Les banques centrales et les régulateurs financiers doivent rapidement saisir les implications d'un nouveau modèle d'intelligence artificielle susceptible de poser des dangers majeurs en matière de cybersécurité, a déclaré mardi le gouverneur de la Banque d'Angleterre, Andrew Bailey.

"Il serait raisonnable de penser que les événements dans le Golfe constituent le défi le plus récent auquel nous sommes confrontés, jusqu'à ce que, vendredi dernier je crois, vous vous réveilliez en découvrant qu'Anthropic a peut-être trouvé un moyen de fragiliser l'ensemble de l'univers du risque cyber", a affirmé M. Bailey lors d'un événement à l'Université Columbia à New York.

Le produit Mythos d'Anthropic a suscité des mises en garde de la part d'experts en cybersécurité quant à sa capacité à doper des cyberattaques complexes, ce qui pourrait mettre à l'épreuve le secteur bancaire et ses systèmes technologiques actuels.

Les régulateurs souhaitent "déterminer ce que cela signifie concrètement", a précisé M. Bailey. "La question est de savoir dans quelle mesure cette nouvelle version du produit sera capable, d'une certaine manière, d'identifier des vulnérabilités dans d'autres systèmes pouvant être exploitées à des fins de cyberattaque."

Il a souligné que les risques cyber étaient devenus, ces dernières années, la préoccupation ayant progressé le plus rapidement dans la liste des priorités des régulateurs.

"C'est un problème qui ne disparaît jamais. Il faut sans cesse en atténuer les effets, mais les acteurs malveillants évoluent, nous devons donc y faire face", a déclaré M. Bailey.

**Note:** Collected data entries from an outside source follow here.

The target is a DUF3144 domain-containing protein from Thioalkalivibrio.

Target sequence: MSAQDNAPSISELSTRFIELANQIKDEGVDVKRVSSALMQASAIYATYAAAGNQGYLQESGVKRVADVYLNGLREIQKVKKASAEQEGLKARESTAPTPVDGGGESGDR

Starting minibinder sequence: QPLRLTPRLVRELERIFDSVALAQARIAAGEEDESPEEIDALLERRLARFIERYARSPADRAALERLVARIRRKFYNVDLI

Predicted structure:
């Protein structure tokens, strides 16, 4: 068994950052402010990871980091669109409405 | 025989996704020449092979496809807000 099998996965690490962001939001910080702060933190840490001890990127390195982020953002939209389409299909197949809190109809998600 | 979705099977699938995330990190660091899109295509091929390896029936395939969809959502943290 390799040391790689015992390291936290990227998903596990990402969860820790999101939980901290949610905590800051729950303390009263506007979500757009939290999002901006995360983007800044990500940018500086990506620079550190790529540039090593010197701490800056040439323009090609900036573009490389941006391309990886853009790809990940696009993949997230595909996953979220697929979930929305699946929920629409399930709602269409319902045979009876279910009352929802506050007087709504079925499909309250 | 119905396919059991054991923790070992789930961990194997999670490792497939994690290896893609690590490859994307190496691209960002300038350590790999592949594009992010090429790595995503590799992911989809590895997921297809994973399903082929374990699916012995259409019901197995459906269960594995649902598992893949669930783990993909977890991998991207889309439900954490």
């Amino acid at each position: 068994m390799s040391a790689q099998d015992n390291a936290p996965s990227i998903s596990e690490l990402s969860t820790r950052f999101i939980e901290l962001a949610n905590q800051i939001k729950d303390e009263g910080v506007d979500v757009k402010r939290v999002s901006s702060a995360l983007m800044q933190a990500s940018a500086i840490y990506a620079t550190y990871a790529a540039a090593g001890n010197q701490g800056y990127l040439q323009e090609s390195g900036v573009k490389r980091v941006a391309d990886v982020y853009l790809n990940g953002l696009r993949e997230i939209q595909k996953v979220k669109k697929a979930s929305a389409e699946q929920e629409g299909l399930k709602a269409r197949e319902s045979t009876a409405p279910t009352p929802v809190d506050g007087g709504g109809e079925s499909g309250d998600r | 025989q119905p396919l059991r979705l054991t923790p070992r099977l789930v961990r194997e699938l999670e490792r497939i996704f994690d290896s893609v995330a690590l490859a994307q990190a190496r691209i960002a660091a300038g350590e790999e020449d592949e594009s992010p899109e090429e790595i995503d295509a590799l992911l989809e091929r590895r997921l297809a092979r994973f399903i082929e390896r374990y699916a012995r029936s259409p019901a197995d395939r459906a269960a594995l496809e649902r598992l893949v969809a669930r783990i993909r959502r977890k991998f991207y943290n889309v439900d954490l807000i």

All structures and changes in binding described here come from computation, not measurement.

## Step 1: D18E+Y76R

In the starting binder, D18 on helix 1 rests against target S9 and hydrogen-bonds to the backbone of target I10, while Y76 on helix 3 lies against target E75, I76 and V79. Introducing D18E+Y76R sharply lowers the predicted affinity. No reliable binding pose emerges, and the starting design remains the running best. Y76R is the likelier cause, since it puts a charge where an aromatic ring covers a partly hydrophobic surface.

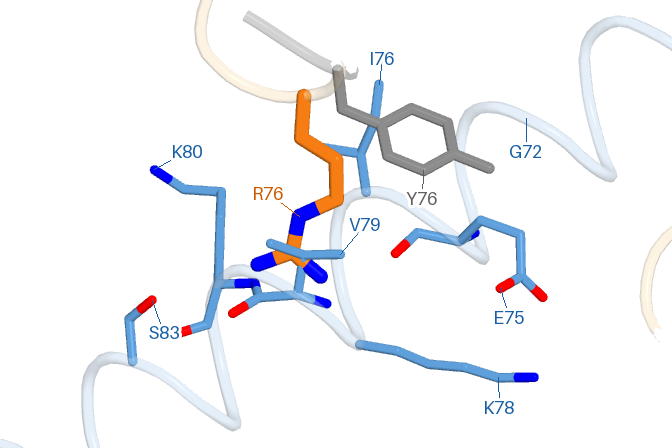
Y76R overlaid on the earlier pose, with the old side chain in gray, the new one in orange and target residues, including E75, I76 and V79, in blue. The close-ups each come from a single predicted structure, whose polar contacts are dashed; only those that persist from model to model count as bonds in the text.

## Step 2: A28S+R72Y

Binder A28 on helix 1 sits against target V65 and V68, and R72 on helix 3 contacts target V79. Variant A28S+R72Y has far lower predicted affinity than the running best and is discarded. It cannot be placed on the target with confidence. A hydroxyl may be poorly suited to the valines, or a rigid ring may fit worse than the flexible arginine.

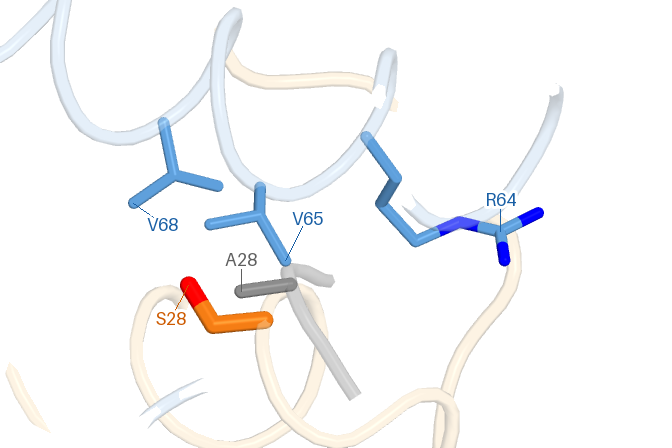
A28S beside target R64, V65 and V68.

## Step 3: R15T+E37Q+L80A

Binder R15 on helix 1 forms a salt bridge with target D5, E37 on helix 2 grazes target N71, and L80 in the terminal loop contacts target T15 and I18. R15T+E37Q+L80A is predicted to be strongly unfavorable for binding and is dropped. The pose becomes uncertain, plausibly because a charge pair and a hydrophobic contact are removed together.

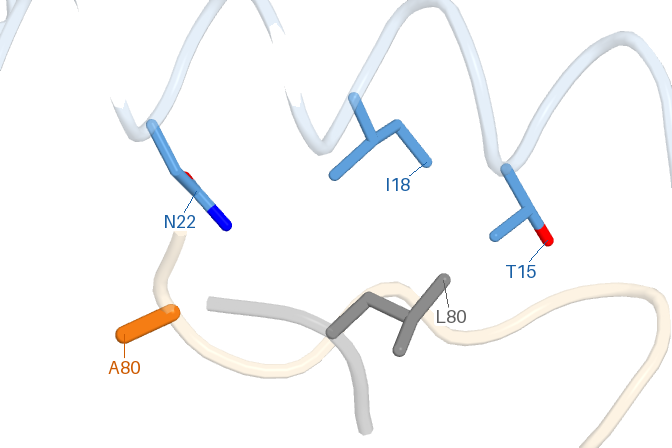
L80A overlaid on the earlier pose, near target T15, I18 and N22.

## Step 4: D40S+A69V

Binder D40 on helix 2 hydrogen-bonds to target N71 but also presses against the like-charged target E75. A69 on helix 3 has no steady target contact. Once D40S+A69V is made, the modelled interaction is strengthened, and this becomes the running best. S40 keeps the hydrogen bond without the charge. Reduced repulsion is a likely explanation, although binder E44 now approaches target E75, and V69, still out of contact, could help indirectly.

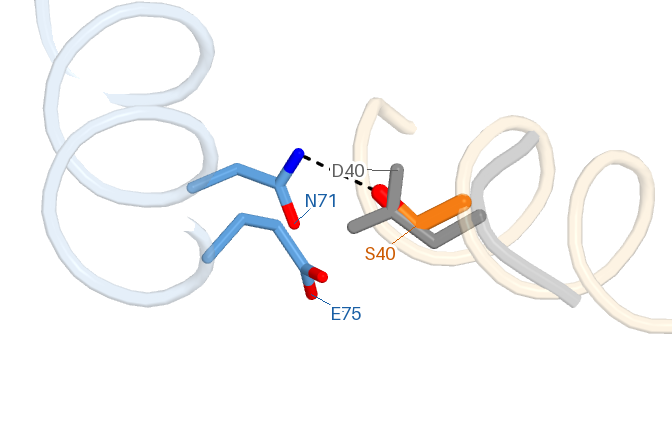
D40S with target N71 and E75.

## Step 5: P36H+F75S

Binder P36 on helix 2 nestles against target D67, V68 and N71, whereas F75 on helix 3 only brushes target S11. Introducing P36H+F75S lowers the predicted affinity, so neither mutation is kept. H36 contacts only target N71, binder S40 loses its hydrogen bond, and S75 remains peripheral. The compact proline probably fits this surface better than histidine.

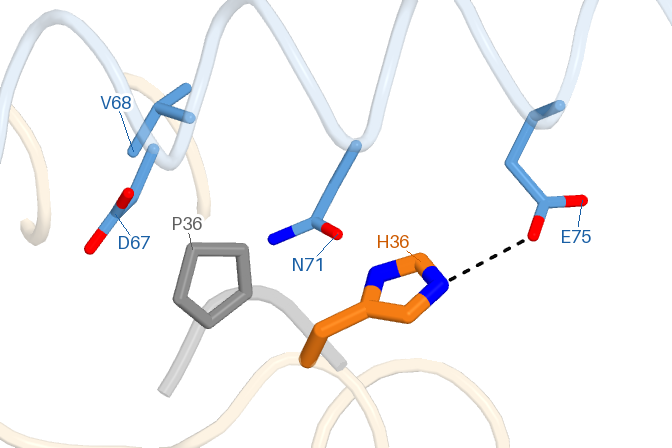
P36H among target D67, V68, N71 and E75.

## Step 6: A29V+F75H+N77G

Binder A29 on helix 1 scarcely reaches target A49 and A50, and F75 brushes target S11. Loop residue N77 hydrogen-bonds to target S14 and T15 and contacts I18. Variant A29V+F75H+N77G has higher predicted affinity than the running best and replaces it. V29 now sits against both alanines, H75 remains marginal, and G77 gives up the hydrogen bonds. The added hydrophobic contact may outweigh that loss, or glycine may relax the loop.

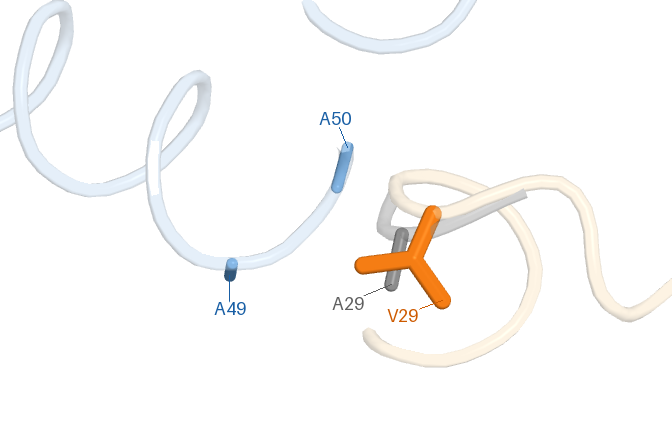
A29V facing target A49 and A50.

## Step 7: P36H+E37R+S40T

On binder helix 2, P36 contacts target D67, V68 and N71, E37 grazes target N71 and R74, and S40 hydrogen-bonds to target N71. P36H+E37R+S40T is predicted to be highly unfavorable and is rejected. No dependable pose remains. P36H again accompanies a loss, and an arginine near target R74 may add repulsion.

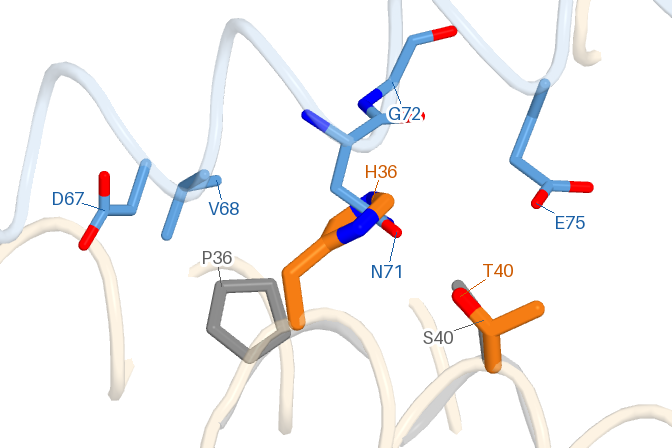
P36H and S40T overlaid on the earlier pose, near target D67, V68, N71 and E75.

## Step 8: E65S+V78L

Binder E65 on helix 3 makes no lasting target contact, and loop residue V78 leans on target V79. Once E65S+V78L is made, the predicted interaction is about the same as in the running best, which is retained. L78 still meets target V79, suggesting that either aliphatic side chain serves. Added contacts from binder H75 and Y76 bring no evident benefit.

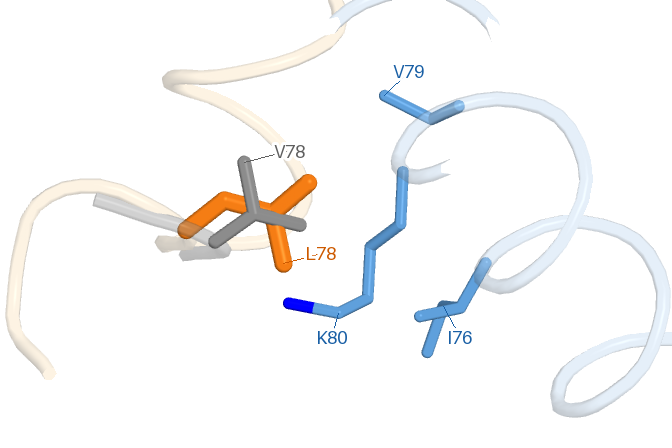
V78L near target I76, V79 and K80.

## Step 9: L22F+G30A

Il a consacré la majeure partie de son intervention de mardi à la question de l'indépendance opérationnelle des banques centrales, estimant qu'elle n'était "pas assez robuste" en ce qui concerne les questions de stabilité financière.

M. Bailey a soutenu que les politiques de stabilité monétaire et financière - souvent présentées comme des enjeux distincts, voire parfois contradictoires - devraient être considérées conjointement dans le cadre d'un objectif global de protection de la valeur de la monnaie.

Alors que la politique monétaire est définie par des objectifs d'inflation chiffrés, la stabilité financière est plus difficile à appréhender, ce qui conduit à une distinction entre les deux, a expliqué M. Bailey.

"C'est important car, autrement, l'indépendance en matière de stabilité financière n'est pas aussi solide, et je prétendrais qu'elle n'est pas assez robuste", a déclaré M. Bailey dans son discours.

Ses remarques interviennent alors que les banques centrales, des deux côtés de l'Atlantique, font face à des pressions politiques croissantes, bien qu'à des degrés divers.

Aux États-Unis, le président américain Donald Trump a appelé à une baisse des taux d'intérêt et a répété ses critiques à l'égard du président de la Fed, Jerome Powell.

En Grande-Bretagne, la ministre des Finances Rachel Reeves a incité les régulateurs, dont la BoE, à accorder une plus grande importance à la croissance économique lors de leurs prises de décision.

M. Bailey a souligné que la stabilité financière se heurte aux intérêts privés du système financier, ainsi qu'aux gouvernements cherchant à stimuler la croissance en assouplissant la réglementation pour favoriser le crédit - particulièrement lorsque le souvenir des crises passées s'estompe.

Tout comme la politique monétaire vise à protéger la valeur réelle de la monnaie, M. Bailey a affirmé que la politique de stabilité financière protège la confiance dans la monnaie et que les deux doivent être perçues comme complémentaires.

"Je vois un intérêt à créer un récit global unique, fortement axé sur la valeur de la monnaie. Cela permettrait de supprimer les qualificatifs tels que 'tangentiel' ou 'en conflit' pour décrire la stabilité financière", a conclu M. Bailey.